Reye syndrome is an extremely rare but severe and often fatal disease. Death occurs in about 30-40% of cases from brainstem dysfunction. The disease typically is preceded by a viral infection with an intermediate disease-free interval of 3-5 days. The biochemical explanation for Reye-like symptoms is a generalized disturbance in mitochondrial metabolism, eventually resulting in metabolic failure in the liver and other tissues. The etiology of 'classical' Reye syndrome is unknown. Hypothetically, the syndrome may result from an unusual response to the preceding viral infection, which is determined by host genetic factors but can be modified by a variety of exogenous agents. Thus, several infections and diseases might present clinically with Reye-like symptoms. Exogenous agents involve a number of toxins, drugs (including aspirin [acetylsalicylic acid]), and other chemicals. The 'rise and fall' in the incidence of Reye syndrome is still poorly understood and unexplained. With a few exceptions, there were probably no new Reye-like diseases reported during the last 10 years that could not be explained by an inherited disorder of metabolism or a misdiagnosis. This may reflect scientific progress in the better understanding of cellular and molecular dysfunctions as disease-determining factors. Alternatively, the immune response to and the virulence of a virus might have changed by alteration of its genetic code. The suggestion of a defined cause-effect relationship between aspirin intake and Reye syndrome in children is not supported by sufficient facts. Clearly, no drug treatment is without side effects. Thus, a balanced view of whether treatment with a certain drug is justified in terms of the benefit/risk ratio is always necessary. Aspirin is no exception.

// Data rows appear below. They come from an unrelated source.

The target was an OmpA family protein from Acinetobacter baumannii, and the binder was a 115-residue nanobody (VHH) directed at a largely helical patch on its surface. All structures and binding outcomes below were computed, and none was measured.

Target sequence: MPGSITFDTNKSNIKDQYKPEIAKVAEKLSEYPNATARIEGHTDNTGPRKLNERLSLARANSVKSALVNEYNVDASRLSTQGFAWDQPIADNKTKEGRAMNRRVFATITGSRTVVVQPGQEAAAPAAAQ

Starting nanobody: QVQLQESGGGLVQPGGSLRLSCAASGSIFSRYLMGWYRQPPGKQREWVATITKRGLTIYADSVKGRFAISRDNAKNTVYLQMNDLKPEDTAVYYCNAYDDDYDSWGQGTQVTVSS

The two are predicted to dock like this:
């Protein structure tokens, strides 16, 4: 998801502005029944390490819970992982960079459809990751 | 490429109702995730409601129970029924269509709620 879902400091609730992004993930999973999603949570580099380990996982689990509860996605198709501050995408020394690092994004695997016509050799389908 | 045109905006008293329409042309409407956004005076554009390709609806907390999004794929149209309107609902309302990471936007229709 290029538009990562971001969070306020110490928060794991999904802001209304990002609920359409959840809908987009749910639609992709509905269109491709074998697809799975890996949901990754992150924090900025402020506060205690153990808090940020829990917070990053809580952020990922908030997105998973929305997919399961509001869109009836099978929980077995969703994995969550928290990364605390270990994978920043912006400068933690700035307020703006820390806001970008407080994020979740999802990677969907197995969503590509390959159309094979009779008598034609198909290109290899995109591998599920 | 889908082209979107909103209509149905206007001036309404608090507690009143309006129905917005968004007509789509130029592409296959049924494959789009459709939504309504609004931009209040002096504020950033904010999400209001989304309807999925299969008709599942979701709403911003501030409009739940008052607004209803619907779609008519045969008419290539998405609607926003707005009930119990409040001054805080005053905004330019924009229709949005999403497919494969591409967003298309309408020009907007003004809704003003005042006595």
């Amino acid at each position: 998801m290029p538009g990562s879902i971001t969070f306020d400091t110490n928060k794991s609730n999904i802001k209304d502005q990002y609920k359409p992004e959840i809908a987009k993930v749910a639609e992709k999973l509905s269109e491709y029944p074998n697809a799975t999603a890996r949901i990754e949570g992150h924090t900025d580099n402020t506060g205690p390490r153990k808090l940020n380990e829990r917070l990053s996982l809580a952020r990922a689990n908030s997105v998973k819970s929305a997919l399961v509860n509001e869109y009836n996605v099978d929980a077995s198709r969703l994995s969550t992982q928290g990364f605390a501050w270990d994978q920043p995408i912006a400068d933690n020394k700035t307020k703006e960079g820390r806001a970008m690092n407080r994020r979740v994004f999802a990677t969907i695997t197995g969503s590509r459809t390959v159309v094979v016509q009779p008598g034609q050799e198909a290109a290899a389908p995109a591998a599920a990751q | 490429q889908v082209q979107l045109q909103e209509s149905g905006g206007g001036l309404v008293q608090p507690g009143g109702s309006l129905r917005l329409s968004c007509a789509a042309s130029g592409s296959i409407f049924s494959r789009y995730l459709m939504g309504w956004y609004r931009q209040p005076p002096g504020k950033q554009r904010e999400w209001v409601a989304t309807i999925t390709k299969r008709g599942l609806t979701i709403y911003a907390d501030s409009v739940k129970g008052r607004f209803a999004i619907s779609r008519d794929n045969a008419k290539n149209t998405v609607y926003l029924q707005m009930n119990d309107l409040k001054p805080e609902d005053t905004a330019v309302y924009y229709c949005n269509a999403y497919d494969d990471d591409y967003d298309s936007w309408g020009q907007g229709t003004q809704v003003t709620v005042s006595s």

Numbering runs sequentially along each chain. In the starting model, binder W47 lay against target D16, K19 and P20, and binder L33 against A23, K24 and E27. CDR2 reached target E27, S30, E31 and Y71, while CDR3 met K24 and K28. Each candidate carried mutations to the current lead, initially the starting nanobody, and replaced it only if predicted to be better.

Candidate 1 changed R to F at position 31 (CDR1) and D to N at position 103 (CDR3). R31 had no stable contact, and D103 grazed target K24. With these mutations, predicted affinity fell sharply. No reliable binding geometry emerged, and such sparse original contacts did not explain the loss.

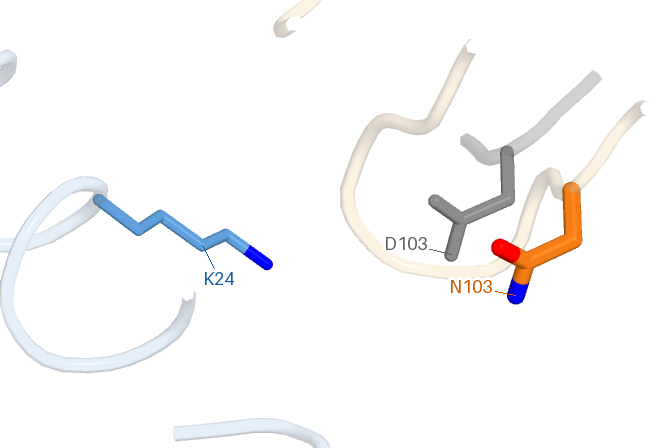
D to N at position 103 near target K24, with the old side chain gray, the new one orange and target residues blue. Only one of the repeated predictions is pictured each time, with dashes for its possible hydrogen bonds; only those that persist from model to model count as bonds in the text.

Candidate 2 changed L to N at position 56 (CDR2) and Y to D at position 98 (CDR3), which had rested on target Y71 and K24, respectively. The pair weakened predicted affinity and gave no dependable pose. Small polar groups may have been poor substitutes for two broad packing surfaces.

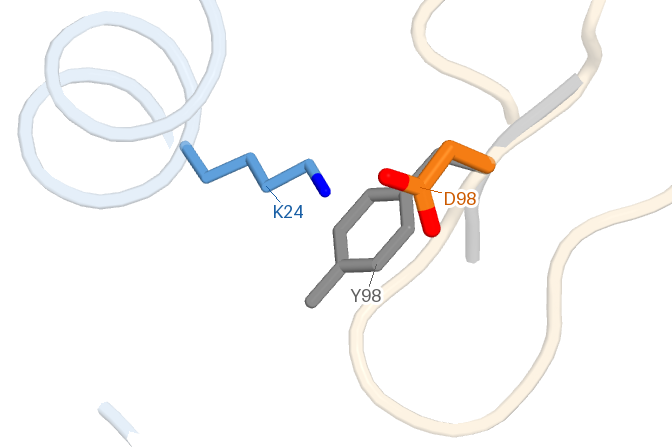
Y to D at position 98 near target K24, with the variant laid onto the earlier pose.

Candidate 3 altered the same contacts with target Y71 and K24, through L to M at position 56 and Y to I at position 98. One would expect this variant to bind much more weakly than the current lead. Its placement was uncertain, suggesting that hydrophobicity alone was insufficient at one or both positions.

瑞氏综合征是一种极其罕见但严重且往往致命的疾病。约30%-40%的病例因脑干功能障碍而死亡。该疾病通常由病毒感染引发,中间有3至5天的无病间隔期。瑞氏综合征样症状的生化解释是线粒体代谢的普遍紊乱,最终导致肝脏和其他组织的代谢衰竭。“经典”瑞氏综合征的病因尚不清楚。据推测,该综合征可能是对先前病毒感染的异常反应所致,这种反应由宿主遗传因素决定,但可被多种外源性因素改变。因此,一些感染和疾病在临床上可能表现出瑞氏综合征样症状。外源性因素包括多种毒素、药物(包括阿司匹林[乙酰水杨酸])和其他化学物质。瑞氏综合征发病率的“起起落落”仍未得到充分理解和解释。除了少数例外,在过去10年中可能没有报告过无法用遗传性代谢紊乱或误诊来解释的新的瑞氏综合征样疾病。这可能反映了在更好地理解细胞和分子功能障碍作为疾病决定因素方面的科学进展。或者,病毒的免疫反应和毒力可能因其遗传密码的改变而发生了变化。阿司匹林摄入与儿童瑞氏综合征之间存在明确因果关系的说法没有得到充分事实的支持。显然,没有一种药物治疗是没有副作用的。因此,始终有必要从获益/风险比的角度对某种药物治疗是否合理持平衡的观点。阿司匹林也不例外。